» What needs to be done:
Search the records below for "binder" and copy every line it turns up in.

» Excerpted records:

- Opening Delimiter -

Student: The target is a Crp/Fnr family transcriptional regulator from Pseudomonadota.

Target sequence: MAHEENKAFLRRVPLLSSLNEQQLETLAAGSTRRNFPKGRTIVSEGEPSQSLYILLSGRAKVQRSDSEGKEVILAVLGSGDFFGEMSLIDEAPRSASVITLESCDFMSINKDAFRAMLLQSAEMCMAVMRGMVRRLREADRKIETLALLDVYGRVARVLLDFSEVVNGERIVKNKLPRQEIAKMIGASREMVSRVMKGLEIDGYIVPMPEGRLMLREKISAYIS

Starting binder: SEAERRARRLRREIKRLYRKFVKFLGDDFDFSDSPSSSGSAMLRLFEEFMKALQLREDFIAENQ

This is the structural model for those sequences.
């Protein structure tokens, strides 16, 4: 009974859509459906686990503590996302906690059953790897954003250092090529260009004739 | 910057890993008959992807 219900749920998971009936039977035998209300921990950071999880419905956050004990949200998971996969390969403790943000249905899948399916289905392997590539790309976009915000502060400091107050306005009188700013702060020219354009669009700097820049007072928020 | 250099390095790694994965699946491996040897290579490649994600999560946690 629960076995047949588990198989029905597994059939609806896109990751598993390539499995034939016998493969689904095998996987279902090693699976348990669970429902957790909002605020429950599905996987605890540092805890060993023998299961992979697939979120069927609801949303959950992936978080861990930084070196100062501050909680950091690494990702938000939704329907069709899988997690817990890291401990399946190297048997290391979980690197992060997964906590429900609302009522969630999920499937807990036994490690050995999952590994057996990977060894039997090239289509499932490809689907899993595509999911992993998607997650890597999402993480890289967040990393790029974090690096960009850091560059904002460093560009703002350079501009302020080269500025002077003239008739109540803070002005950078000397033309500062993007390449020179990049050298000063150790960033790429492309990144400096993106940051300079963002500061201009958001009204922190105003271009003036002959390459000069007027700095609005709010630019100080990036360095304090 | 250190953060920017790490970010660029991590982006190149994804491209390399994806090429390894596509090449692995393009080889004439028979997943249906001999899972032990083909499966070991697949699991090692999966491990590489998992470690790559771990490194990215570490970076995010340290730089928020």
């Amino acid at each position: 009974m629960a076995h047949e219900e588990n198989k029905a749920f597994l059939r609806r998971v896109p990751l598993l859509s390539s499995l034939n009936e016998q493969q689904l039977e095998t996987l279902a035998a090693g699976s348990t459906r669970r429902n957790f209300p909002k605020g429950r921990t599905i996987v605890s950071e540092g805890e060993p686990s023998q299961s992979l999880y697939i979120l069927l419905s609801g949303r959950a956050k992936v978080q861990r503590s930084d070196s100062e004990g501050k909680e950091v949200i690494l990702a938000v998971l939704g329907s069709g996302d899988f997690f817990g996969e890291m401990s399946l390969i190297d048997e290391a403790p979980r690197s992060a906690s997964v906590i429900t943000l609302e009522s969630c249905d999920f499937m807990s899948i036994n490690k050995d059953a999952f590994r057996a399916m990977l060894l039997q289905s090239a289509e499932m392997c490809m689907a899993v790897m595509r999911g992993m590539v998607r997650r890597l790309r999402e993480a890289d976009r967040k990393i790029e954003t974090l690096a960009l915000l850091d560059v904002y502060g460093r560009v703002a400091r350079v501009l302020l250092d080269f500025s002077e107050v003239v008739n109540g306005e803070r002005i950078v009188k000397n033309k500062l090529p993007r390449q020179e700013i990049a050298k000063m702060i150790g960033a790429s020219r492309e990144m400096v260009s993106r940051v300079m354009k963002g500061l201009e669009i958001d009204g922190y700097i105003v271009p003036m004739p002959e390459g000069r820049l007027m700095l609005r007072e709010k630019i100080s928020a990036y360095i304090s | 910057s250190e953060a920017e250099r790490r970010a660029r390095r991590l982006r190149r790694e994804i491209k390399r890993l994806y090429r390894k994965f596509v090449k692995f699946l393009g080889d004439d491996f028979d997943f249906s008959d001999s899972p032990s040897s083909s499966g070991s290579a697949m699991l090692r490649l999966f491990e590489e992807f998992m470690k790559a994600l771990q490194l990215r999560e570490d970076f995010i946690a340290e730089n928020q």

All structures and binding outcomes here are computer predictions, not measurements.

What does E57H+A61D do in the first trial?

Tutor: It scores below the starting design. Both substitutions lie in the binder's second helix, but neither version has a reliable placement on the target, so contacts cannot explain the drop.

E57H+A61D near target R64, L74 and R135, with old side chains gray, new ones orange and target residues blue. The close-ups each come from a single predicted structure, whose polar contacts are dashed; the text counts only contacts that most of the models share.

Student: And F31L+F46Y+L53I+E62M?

- Closing Delimiter -

» Problem solution:
Starting binder: SEAERRARRLRREIKRLYRKFVKFLGDDFDFSDSPSSSGSAMLRLFEEFMKALQLREDFIAENQ
Tutor: It scores below the starting design. Both substitutions lie in the binder's second helix, but neither version has a reliable placement on the target, so contacts cannot explain the drop.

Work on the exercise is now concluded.